Data extracts START

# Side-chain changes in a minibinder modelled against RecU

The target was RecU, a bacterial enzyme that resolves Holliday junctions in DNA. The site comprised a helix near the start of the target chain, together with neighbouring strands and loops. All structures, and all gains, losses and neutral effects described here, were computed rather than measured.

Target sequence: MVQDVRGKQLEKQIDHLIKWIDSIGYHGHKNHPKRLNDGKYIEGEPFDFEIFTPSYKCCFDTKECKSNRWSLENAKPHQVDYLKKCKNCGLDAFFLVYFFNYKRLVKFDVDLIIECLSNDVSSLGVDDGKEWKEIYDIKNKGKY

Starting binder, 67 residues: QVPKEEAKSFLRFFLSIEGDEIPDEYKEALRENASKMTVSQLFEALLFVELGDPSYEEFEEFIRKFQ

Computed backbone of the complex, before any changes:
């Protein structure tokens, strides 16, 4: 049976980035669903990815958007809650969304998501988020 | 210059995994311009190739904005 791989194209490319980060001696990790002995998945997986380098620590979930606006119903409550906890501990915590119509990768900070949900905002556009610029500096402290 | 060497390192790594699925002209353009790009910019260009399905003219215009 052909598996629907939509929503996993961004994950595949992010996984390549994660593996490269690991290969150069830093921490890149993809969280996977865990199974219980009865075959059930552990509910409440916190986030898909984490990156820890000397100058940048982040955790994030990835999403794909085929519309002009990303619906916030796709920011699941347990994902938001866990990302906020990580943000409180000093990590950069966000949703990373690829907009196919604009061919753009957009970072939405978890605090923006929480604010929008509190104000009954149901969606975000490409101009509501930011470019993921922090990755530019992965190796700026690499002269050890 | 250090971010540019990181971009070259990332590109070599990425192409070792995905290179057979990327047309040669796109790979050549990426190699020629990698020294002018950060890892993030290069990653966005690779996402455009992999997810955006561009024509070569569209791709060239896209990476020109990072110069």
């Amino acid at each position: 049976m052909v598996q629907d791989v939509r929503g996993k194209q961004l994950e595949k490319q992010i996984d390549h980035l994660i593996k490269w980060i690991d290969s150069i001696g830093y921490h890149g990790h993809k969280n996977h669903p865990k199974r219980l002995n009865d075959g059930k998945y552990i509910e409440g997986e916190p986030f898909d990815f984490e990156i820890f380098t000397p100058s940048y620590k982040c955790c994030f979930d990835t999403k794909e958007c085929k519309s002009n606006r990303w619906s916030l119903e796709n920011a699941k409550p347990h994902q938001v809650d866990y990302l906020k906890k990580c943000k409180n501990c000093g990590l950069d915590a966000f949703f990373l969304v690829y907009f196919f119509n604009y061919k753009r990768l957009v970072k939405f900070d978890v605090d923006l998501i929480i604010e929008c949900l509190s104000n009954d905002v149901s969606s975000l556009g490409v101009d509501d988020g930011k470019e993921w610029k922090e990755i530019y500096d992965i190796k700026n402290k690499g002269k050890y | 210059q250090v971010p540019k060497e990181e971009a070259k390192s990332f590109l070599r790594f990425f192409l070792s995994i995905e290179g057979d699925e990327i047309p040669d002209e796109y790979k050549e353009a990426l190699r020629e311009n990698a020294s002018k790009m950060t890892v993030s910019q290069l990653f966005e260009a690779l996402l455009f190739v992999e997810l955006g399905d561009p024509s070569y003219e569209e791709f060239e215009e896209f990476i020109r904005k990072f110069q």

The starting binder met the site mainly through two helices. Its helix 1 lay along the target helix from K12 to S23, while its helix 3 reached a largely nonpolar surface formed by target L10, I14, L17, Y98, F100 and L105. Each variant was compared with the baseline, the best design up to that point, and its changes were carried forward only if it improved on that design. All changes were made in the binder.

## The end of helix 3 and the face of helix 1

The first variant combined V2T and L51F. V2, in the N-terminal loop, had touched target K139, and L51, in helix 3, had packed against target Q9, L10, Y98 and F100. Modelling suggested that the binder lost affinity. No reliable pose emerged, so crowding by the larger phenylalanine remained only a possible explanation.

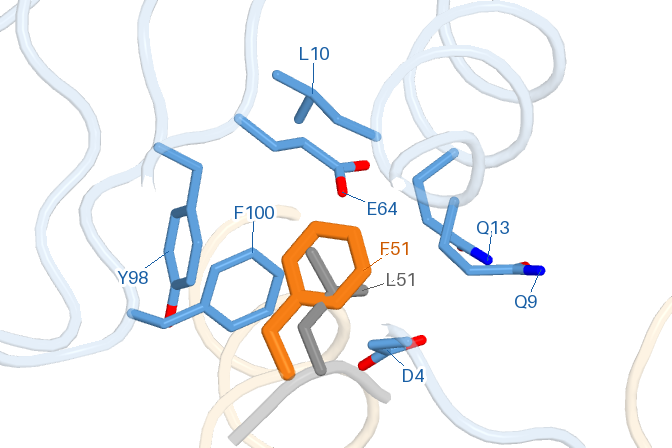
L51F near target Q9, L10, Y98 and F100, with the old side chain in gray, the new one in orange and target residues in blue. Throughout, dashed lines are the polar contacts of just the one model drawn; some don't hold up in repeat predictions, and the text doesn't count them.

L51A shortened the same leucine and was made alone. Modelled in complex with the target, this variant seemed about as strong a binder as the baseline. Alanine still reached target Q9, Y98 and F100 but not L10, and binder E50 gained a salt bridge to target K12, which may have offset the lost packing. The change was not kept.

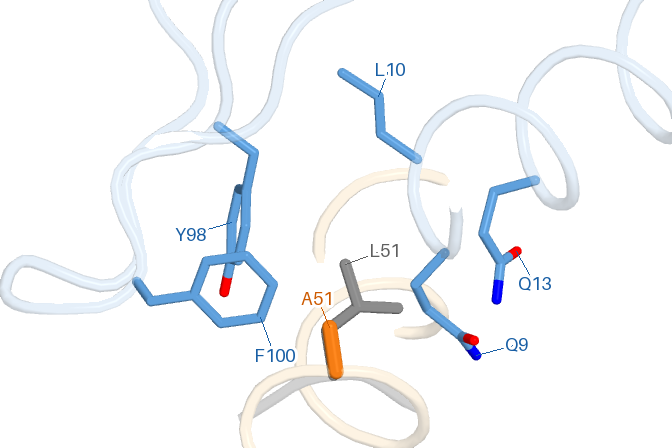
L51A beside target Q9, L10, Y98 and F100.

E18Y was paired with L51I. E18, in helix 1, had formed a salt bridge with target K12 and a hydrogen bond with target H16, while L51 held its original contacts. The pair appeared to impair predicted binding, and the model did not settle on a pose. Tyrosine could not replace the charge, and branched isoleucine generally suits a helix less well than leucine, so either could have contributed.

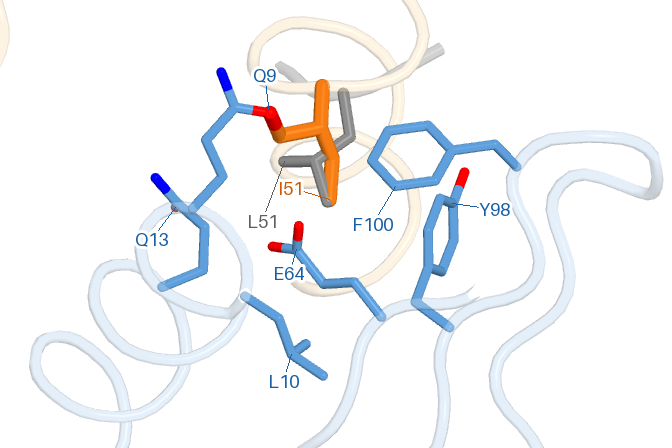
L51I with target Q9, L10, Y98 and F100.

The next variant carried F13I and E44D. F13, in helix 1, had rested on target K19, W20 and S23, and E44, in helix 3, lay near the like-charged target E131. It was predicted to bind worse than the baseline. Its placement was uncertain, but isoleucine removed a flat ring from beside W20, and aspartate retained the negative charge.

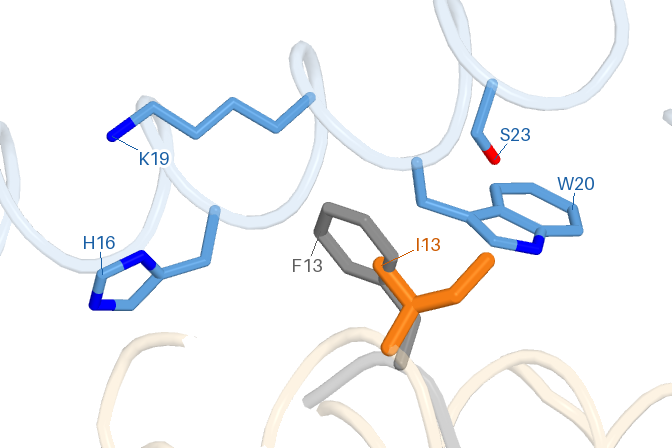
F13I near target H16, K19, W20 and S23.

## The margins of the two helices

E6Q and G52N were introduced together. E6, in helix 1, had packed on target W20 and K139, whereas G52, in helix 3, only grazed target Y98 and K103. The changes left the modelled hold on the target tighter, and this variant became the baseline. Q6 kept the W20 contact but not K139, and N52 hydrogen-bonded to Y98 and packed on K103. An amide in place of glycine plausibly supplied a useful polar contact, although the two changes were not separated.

Data extracts END

◆ How to complete this task: Print every entry above again, exactly as written. Leave the images out.

◆ Written answer:
# Side-chain changes in a minibinder modelled against RecU

The target was RecU, a bacterial enzyme that resolves Holliday junctions in DNA. The site comprised a helix near the start of the target chain, together with neighbouring strands and loops. All structures, and all gains, losses and neutral effects described here, were computed rather than measured.

Target sequence: MVQDVRGKQLEKQIDHLIKWIDSIGYHGHKNHPKRLNDGKYIEGEPFDFEIFTPSYKCCFDTKECKSNRWSLENAKPHQVDYLKKCKNCGLDAFFLVYFFNYKRLVKFDVDLIIECLSNDVSSLGVDDGKEWKEIYDIKNKGKY

Starting binder, 67 residues: QVPKEEAKSFLRFFLSIEGDEIPDEYKEALRENASKMTVSQLFEALLFVELGDPSYEEFEEFIRKFQ

Computed backbone of the complex, before any changes:
């Protein structure tokens, strides 16, 4: 049976980035669903990815958007809650969304998501988020 | 210059995994311009190739904005 791989194209490319980060001696990790002995998945997986380098620590979930606006119903409550906890501990915590119509990768900070949900905002556009610029500096402290 | 060497390192790594699925002209353009790009910019260009399905003219215009 052909598996629907939509929503996993961004994950595949992010996984390549994660593996490269690991290969150069830093921490890149993809969280996977865990199974219980009865075959059930552990509910409440916190986030898909984490990156820890000397100058940048982040955790994030990835999403794909085929519309002009990303619906916030796709920011699941347990994902938001866990990302906020990580943000409180000093990590950069966000949703990373690829907009196919604009061919753009957009970072939405978890605090923006929480604010929008509190104000009954149901969606975000490409101009509501930011470019993921922090990755530019992965190796700026690499002269050890 | 250090971010540019990181971009070259990332590109070599990425192409070792995905290179057979990327047309040669796109790979050549990426190699020629990698020294002018950060890892993030290069990653966005690779996402455009992999997810955006561009024509070569569209791709060239896209990476020109990072110069």
């Amino acid at each position: 049976m052909v598996q629907d791989v939509r929503g996993k194209q961004l994950e595949k490319q992010i996984d390549h980035l994660i593996k490269w980060i690991d290969s150069i001696g830093y921490h890149g990790h993809k969280n996977h669903p865990k199974r219980l002995n009865d075959g059930k998945y552990i509910e409440g997986e916190p986030f898909d990815f984490e990156i820890f380098t000397p100058s940048y620590k982040c955790c994030f979930d990835t999403k794909e958007c085929k519309s002009n606006r990303w619906s916030l119903e796709n920011a699941k409550p347990h994902q938001v809650d866990y990302l906020k906890k990580c943000k409180n501990c000093g990590l950069d915590a966000f949703f990373l969304v690829y907009f196919f119509n604009y061919k753009r990768l957009v970072k939405f900070d978890v605090d923006l998501i929480i604010e929008c949900l509190s104000n009954d905002v149901s969606s975000l556009g490409v101009d509501d988020g930011k470019e993921w610029k922090e990755i530019y500096d992965i190796k700026n402290k690499g002269k050890y | 210059q250090v971010p540019k060497e990181e971009a070259k390192s990332f590109l070599r790594f990425f192409l070792s995994i995905e290179g057979d699925e990327i047309p040669d002209e796109y790979k050549e353009a990426l190699r020629e311009n990698a020294s002018k790009m950060t890892v993030s910019q290069l990653f966005e260009a690779l996402l455009f190739v992999e997810l955006g399905d561009p024509s070569y003219e569209e791709f060239e215009e896209f990476i020109r904005k990072f110069q």

The starting binder met the site mainly through two helices. Its helix 1 lay along the target helix from K12 to S23, while its helix 3 reached a largely nonpolar surface formed by target L10, I14, L17, Y98, F100 and L105. Each variant was compared with the baseline, the best design up to that point, and its changes were carried forward only if it improved on that design. All changes were made in the binder.

## The end of helix 3 and the face of helix 1

The first variant combined V2T and L51F. V2, in the N-terminal loop, had touched target K139, and L51, in helix 3, had packed against target Q9, L10, Y98 and F100. Modelling suggested that the binder lost affinity. No reliable pose emerged, so crowding by the larger phenylalanine remained only a possible explanation.

L51F near target Q9, L10, Y98 and F100, with the old side chain in gray, the new one in orange and target residues in blue. Throughout, dashed lines are the polar contacts of just the one model drawn; some don't hold up in repeat predictions, and the text doesn't count them.

L51A shortened the same leucine and was made alone. Modelled in complex with the target, this variant seemed about as strong a binder as the baseline. Alanine still reached target Q9, Y98 and F100 but not L10, and binder E50 gained a salt bridge to target K12, which may have offset the lost packing. The change was not kept.

L51A beside target Q9, L10, Y98 and F100.

E18Y was paired with L51I. E18, in helix 1, had formed a salt bridge with target K12 and a hydrogen bond with target H16, while L51 held its original contacts. The pair appeared to impair predicted binding, and the model did not settle on a pose. Tyrosine could not replace the charge, and branched isoleucine generally suits a helix less well than leucine, so either could have contributed.

L51I with target Q9, L10, Y98 and F100.

The next variant carried F13I and E44D. F13, in helix 1, had rested on target K19, W20 and S23, and E44, in helix 3, lay near the like-charged target E131. It was predicted to bind worse than the baseline. Its placement was uncertain, but isoleucine removed a flat ring from beside W20, and aspartate retained the negative charge.

F13I near target H16, K19, W20 and S23.

## The margins of the two helices

E6Q and G52N were introduced together. E6, in helix 1, had packed on target W20 and K139, whereas G52, in helix 3, only grazed target Y98 and K103. The changes left the modelled hold on the target tighter, and this variant became the baseline. Q6 kept the W20 contact but not K139, and N52 hydrogen-bonded to Y98 and packed on K103. An amide in place of glycine plausibly supplied a useful polar contact, although the two changes were not separated.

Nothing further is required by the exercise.